RC N Watch: Ein Großteil des Nordens geht in afghanische Verantwortung
Die afghanische Regierung, genauer: Präsident Hamid Karzai, hat heute die Liste der Provinzen, Distrikte und Städte gebilligt, die in der zweiten Stufe der Transition in die Sicherheitsverantwortung der Sicherheitskräfte Afghanistans übergeben werden sollen. Davon ist das – deutsch geführte – ISAF-Regionalkommando Nord recht stark betroffen; viele Regionen, in denen die internationalen Truppen im Norden bislang für die Sicherheit zuständig sind, finden sich auf dieser Liste für die (wie es in Deutschland immer heißt) Übergabe in Verantwortung wieder.
Dann gleichen wir mal ab: Zum ISAF-Regionalkommando Nord gehören die Provinzen
Badakhshan
Baghlan
Balkh
Faryab
Jowzjan
Kunduz
Samangan
Sar-e Pul
Takhar
Bereits in der ersten Stufe der Transition übergeben wurde die Sicherheitsverantwortung für die Stadt Masar-i-Scharif (Mazar-e-Sharif) in der Provinz Balkh.
Jetzt folgen aus dem RC North:
als komplette Provinzen: Balkh, Takhar, Samangan
in der Provinz Badakshan als Distrikte Shahr Buzurg, Yaftal Sufla, Arghanj, Baharak, Tashkan, Kishm und Argo, außerdem die Stadt Faizabad;
alle Distrikte außer Sayaad in der Provinz Sar-e-Pul;
die Stadt Shebergan (Shibergan) in der Provinz Jowzjan (Jauzan).
Wie sich das konkret auf die ISAF-Aktivitäten und damit auch auf den deutschen Truppenansatz in der Region auswirkt, wird man abwarten müssen.
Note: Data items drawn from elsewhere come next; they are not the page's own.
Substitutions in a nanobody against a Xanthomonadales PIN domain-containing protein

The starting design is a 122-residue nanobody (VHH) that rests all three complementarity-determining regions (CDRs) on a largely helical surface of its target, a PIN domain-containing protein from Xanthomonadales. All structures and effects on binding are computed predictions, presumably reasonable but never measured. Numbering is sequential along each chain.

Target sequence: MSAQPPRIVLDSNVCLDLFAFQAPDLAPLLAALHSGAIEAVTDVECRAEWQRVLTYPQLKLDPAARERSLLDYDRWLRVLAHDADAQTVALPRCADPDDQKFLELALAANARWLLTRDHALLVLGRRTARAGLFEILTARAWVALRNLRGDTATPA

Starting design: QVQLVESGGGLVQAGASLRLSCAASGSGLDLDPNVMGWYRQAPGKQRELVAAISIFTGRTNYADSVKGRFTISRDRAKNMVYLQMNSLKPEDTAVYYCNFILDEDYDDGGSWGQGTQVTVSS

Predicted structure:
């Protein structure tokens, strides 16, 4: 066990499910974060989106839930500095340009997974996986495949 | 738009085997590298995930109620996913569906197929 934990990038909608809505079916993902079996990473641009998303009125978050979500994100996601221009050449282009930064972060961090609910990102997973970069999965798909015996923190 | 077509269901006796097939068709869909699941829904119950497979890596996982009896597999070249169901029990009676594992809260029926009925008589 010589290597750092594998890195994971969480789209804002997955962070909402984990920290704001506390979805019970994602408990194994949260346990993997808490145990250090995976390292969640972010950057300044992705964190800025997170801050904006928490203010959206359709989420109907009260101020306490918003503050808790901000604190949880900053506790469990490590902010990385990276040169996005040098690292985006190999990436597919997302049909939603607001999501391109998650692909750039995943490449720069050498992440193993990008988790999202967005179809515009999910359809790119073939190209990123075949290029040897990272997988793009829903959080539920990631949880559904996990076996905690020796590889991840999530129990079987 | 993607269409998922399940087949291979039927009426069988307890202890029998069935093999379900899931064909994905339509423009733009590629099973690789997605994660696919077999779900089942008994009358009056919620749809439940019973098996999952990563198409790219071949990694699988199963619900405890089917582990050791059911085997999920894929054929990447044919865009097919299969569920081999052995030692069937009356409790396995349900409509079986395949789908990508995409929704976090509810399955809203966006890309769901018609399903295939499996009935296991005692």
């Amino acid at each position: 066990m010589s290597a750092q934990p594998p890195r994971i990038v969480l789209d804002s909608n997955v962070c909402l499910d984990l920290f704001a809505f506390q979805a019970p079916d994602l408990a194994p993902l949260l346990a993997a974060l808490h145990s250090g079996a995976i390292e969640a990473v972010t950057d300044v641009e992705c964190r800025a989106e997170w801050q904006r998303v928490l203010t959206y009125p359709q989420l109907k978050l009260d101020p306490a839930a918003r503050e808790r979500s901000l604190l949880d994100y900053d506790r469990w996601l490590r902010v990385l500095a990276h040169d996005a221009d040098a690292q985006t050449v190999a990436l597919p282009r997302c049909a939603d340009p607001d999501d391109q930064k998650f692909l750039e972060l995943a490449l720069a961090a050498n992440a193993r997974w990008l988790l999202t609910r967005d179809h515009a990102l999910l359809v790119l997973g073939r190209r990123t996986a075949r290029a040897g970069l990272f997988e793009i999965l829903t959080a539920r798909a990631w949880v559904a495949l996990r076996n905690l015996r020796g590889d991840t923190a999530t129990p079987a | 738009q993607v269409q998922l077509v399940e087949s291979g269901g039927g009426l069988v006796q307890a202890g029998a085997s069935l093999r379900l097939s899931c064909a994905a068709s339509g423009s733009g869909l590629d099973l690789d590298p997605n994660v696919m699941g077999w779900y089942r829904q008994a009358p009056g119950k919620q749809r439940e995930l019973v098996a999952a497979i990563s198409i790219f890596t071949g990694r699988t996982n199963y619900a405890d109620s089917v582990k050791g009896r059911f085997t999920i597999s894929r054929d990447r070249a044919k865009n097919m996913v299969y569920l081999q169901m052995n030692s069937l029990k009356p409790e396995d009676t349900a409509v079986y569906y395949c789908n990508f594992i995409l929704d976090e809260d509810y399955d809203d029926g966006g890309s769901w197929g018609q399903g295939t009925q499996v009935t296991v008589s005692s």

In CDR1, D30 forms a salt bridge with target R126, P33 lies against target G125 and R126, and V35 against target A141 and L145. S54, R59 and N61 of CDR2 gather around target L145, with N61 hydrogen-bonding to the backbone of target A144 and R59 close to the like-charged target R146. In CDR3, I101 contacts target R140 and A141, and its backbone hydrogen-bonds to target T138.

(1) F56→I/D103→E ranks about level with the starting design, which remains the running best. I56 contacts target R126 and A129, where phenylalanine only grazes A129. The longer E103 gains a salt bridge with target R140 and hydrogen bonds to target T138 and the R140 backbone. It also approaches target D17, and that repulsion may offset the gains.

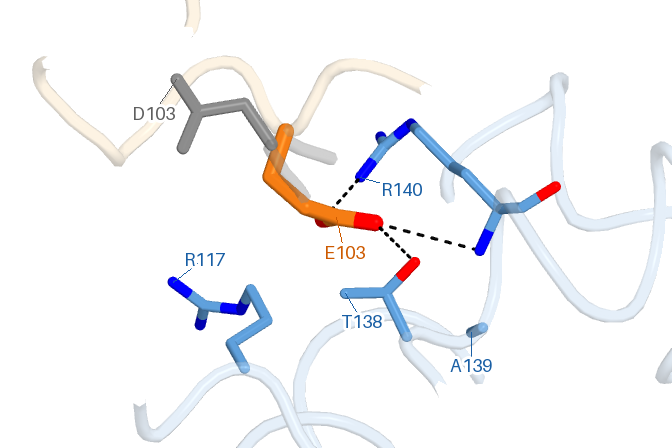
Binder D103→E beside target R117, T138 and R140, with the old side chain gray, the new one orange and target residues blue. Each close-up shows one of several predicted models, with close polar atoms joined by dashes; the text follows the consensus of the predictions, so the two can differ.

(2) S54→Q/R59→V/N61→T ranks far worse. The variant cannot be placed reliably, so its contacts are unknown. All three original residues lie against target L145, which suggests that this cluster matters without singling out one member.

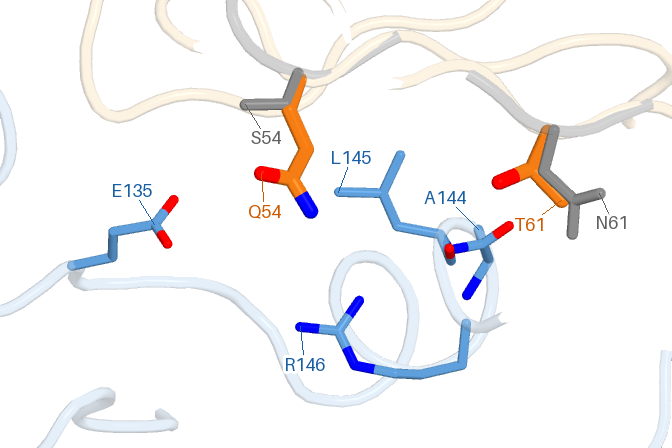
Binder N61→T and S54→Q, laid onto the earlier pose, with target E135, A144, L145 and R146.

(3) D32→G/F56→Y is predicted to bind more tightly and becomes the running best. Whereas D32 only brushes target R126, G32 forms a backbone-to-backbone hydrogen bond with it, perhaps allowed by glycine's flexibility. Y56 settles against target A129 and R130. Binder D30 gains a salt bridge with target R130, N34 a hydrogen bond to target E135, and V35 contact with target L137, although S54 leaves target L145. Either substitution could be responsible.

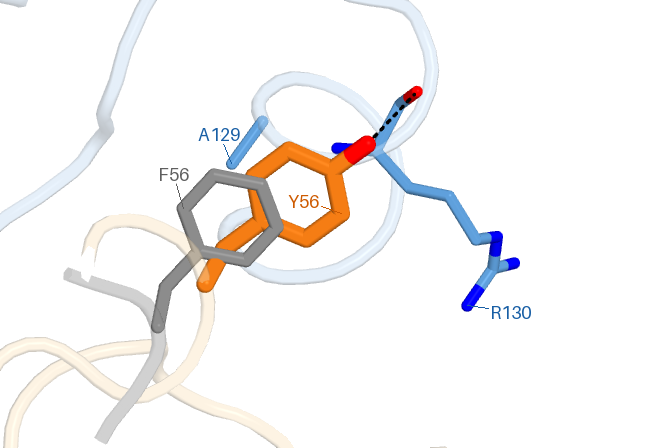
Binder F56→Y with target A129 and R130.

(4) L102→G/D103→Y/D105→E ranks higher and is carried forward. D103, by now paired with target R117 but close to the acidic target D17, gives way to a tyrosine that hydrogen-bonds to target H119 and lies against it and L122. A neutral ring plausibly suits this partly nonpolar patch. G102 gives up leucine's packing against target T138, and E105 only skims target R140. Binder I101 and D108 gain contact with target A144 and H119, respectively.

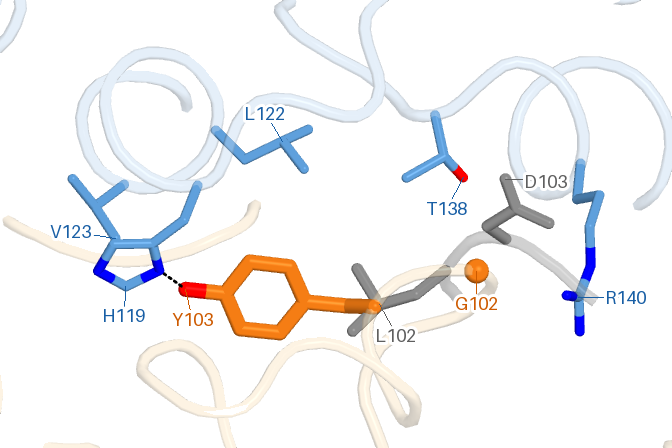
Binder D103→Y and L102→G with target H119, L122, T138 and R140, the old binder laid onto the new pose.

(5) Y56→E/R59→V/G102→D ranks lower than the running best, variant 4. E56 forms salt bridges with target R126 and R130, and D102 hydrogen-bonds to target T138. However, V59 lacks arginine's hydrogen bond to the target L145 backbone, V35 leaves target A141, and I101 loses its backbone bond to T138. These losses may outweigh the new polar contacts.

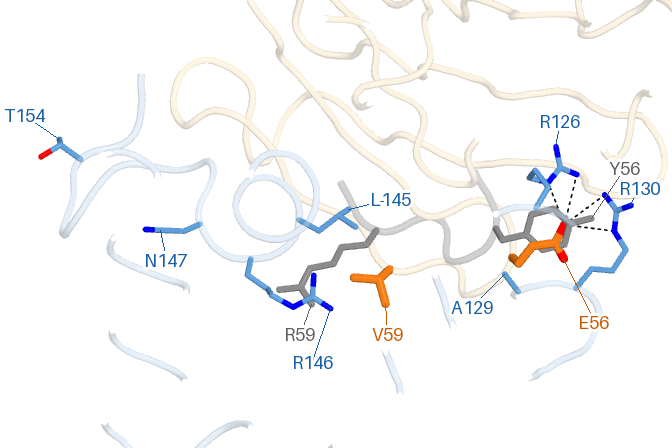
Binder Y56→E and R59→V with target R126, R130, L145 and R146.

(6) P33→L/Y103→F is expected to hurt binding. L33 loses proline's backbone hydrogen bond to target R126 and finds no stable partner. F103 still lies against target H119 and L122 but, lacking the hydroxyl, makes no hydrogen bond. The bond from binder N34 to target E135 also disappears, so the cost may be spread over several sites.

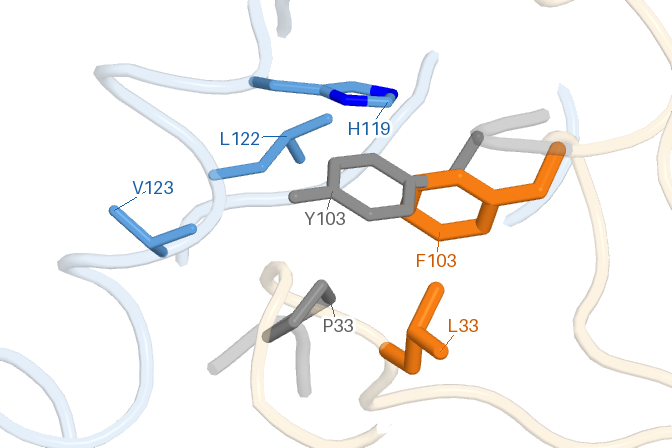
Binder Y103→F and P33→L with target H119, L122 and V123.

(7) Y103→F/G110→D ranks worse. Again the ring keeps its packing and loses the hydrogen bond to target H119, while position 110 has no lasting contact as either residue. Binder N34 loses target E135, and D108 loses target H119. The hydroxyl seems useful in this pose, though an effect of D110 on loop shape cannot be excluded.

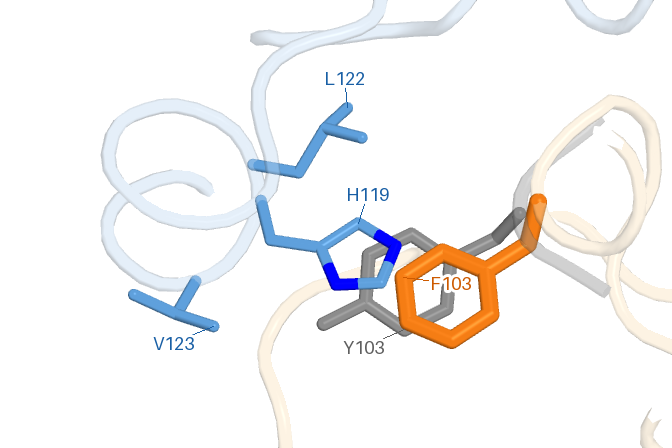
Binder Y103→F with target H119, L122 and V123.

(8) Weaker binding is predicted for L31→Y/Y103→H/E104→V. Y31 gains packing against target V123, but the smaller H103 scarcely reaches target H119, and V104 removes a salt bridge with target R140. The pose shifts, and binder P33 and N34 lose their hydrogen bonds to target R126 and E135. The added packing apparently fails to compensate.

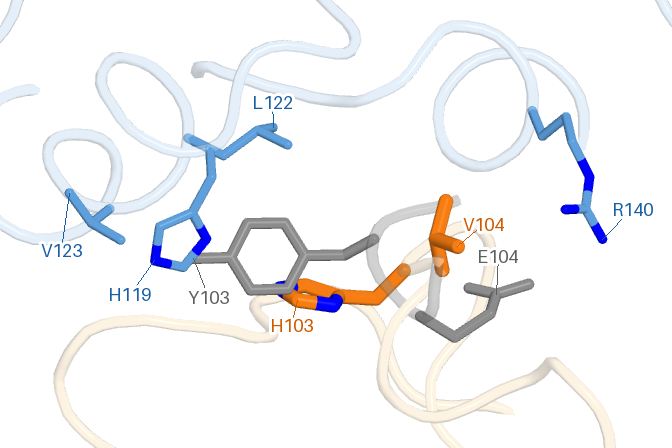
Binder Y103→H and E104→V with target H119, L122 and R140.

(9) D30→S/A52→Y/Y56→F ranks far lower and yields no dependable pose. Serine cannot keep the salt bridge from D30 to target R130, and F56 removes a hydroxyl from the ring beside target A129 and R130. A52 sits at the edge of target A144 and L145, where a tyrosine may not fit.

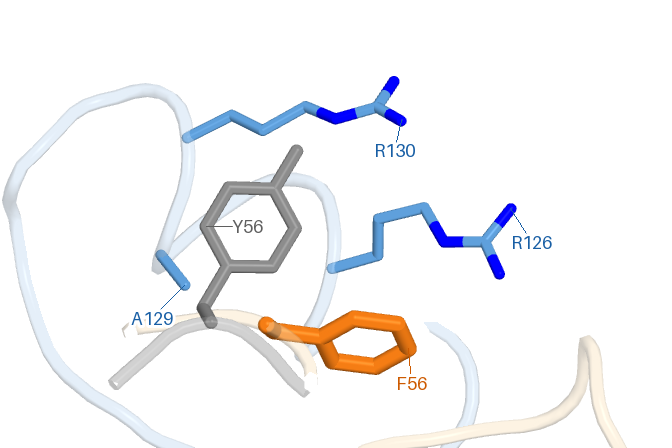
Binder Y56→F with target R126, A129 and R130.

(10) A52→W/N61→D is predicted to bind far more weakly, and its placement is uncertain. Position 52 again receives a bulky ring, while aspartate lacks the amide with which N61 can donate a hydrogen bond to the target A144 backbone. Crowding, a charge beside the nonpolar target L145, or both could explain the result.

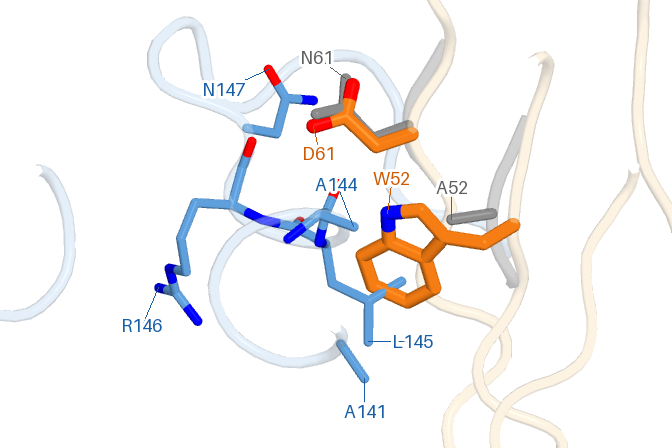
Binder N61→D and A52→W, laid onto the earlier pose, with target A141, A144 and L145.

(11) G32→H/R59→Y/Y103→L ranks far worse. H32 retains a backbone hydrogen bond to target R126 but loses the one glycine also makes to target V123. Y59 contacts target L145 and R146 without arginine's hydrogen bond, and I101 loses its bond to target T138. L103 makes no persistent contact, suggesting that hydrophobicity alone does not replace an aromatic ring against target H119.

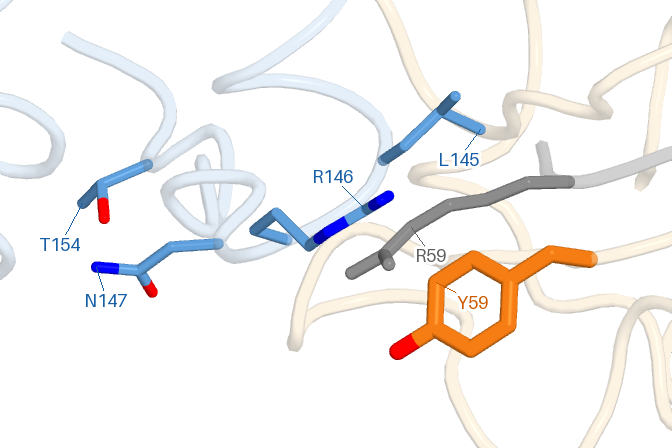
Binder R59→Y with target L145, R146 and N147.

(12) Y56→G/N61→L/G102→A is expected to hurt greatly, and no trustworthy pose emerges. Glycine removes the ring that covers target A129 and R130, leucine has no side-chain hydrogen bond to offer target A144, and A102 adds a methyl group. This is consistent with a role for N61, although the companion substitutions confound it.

Die Übergabe des PRT Faizabad in die zivile Führung des deutschen Auswärtigen Amtes ist ja bereits bestätigt; jetzt stellt sich noch die Frage nach dem Status/der Aufgabe des Provincial Advisory Team (PAT) in Taloqan in der Provinz Takhar. Das türkisch geführte PRT in Shibergan hat ohnehin schon, wenn ich richtig informiert bin, einen zivilen Schwerpunkt.
Daß sich dieser Blog auf die Sicherheitslage konzentriert ist klar. Aber ich fürchte, daß schon allein aus ökonomischen Gründen kein Anlaß für Optimismus besteht: http://andreasmoser.wordpress.com/2011/11/26/the-afghan-economy-in-numbers/ – 97 % der afghanischen Wirtschaft leben von Hilfsleistungen und von ausländischen Militärs. Nach dem Abzug 2014 wird der Großteil davon wegfallen. Ob die ANA gut ausgebildet ist oder wer in welcher Provinz die Zivilverwaltung führt, wird – fürchte ich – dann keine allzu große Rolle mehr spielen. Das Sein wird das Bewußtsein bestimmen.
@Andreas Moser part of the GDP that is due to international aid or the military of foreign nations: 97 %
Die Zahl bezweifele ich stark. Haben sie eine Quelle dazu?
@b
Ein Anteil von 97% des BSP erscheint mir auch als zu hoch, aber ich erinnere mich an Diskussionsbeiträge aus meiner aktiven Zeit, die darauf hinweisen, dass die ANSF alleine weitaus mehr kosten als die afghanische Regierung langfristig selbst generieren könne.
Und auch wenn ich ein amtlich beglaubigter „Troll“ bin, so würde ich nicht ausschließen wollen, dass bedeutende wirtschafts- und finanzpolitische Ereignisse innerhalb der kommenden sechs Monate die Fähigkeit und den Willen von NATO-Staaten deutlich reduzieren könnten, die angeforderten Mittel bereitzustellen.
Noch so ein „Troll“, der in dieser Frage pessimistisch ist: http://csis.org/publication/afghanistan-pakistan-war-ahe-end-2011
@b und Orontes
Ich habe die Zahl auch schon vor ein paar Tagen gefunden…
http://www.tagesschau.de/wirtschaft/afghanistan2568.html
Eventuell hilft der Link weiter.
@TK – da hat mal wieder jemand geschrieben ohne die Primärquellen zu lesen.
Der Weltbank Bericht sagt ausdrücklich (Seite 7):
Von den Mitteln die zur „Hilfe“ für Afghanistan ausgegeben werden erreichen nur ca. 20% Afghanistan. Der größte Batzen sind die Kosten für die ausländischen Militärs die der „Hilfe“ zugerechnet werden aber niemals in afghanisches Bruttosozialprodukt (GDP) umgewandelt werden.
Diese Kosten dem afghanischen Bruttosozialprodukt gegenüberzustellen ist Unsinn und grob irreführend.